There are some variations on this, two main ones I can think of off the top of my head: the corrective and the exploitative. The corrective version arises when superfans become so obsessed that they feel an irrational entitlement over fictional properties, to the point at which they feel it is possible for the originator of an idea to do that idea “wrong” by failing to tell a story “the way it should have gone.” Fanfic, then, offers the remedy, by allowing someone to tell the story “right”. This comes up a lot with superheroes and comic books, which of course lend themselves well to the “and here’s ANOTHER story about the X-Men” approach because that’s essentially been the business model for going on eight decades now, and because the legit publishers of the comics have passed the properties around through the hands of various work-for-hire scribes innumerable times. So it’s not a case of not being able to get any more X-Men outside of fanfic, because there are approximately 19 new issues of X-Men on the stands every month.
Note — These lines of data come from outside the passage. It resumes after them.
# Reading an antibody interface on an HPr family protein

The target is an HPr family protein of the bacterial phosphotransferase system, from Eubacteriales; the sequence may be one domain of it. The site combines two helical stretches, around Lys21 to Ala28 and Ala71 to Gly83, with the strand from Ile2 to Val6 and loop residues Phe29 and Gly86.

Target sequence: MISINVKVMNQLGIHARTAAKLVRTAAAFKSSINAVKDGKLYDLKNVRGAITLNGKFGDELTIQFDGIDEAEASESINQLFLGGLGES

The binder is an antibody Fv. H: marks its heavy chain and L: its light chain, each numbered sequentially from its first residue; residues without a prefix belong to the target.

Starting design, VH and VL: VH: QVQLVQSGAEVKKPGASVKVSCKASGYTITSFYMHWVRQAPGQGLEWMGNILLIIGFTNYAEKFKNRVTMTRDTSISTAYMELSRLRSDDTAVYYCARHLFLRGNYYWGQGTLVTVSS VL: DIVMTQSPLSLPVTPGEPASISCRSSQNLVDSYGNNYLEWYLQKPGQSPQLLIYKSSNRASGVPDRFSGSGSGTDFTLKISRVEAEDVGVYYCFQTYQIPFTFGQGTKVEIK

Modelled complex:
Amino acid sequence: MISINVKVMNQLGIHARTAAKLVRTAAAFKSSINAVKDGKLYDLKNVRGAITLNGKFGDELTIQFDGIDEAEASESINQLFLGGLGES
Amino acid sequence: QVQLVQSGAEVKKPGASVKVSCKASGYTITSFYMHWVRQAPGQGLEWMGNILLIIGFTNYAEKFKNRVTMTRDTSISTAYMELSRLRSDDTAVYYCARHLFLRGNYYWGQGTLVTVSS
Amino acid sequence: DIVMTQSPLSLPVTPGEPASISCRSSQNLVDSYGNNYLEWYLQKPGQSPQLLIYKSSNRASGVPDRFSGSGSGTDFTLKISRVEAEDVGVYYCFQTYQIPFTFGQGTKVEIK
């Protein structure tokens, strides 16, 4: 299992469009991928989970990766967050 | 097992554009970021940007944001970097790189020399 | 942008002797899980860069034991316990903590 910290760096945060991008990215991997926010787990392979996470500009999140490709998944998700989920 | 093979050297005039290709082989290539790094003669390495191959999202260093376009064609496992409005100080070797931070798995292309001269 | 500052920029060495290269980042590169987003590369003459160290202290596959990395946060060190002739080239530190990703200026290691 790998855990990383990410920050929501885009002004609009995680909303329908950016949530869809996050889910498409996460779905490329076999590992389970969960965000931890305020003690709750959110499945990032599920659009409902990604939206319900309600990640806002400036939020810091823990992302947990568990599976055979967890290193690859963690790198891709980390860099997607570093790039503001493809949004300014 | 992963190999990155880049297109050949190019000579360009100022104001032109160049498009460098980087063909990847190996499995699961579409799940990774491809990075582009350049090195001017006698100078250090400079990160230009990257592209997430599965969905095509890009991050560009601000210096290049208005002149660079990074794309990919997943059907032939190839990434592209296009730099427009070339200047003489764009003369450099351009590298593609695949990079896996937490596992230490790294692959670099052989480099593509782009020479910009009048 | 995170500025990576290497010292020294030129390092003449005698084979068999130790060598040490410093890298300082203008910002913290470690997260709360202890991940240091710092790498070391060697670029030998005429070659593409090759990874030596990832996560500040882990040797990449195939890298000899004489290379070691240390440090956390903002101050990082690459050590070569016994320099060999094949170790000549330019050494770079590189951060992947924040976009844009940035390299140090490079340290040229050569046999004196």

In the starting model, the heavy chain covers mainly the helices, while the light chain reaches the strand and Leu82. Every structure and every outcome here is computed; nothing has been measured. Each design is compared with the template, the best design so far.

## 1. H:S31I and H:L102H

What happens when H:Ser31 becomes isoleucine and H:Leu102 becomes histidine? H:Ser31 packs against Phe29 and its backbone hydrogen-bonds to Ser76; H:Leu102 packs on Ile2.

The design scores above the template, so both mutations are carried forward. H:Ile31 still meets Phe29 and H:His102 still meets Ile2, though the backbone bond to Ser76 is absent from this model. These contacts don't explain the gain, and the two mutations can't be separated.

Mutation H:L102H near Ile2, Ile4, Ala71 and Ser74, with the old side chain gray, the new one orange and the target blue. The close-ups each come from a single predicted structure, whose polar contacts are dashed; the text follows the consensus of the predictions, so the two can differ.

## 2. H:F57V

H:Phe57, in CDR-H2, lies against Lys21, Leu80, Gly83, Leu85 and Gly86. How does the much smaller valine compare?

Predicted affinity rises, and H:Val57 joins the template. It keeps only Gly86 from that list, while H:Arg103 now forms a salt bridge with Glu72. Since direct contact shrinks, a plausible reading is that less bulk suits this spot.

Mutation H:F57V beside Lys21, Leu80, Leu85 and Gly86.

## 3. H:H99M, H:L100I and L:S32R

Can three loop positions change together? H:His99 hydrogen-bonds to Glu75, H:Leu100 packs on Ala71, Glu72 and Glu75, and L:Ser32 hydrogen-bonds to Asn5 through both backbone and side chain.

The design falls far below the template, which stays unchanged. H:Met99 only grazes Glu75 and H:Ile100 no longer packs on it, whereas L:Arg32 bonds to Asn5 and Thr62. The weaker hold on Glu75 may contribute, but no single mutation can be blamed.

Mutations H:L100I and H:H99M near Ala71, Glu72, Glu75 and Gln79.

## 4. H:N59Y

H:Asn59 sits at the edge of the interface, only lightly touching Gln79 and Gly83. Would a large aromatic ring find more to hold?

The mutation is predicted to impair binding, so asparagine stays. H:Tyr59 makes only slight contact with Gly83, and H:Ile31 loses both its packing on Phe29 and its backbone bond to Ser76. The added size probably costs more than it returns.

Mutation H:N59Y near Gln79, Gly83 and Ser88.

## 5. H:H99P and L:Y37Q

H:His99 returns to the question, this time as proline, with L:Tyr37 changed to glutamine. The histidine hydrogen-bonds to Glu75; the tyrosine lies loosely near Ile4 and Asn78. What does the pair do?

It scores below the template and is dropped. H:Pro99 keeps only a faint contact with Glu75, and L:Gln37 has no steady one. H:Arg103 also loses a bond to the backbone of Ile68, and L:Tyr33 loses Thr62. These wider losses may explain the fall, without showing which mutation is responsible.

It’s rather a case of being indignant at the way Chuck Austen “ruined” the X-Men and channeling that umbrage into one’s own X-Men stories which are far truer to the characters and sharing them with like-minded fans.
The exploitative version, depending on how your mind works, is either immediately self-explanatory or horrifyingly opaque in a manner which leaves you unsure as to whether or not you even want me to explain it. I think I’ve rambled on enough for today so I’ll let you think it over, and if you do want some elaboration (which I promise to keep reasonably non-retina-searing) then I will provide it tomorrow.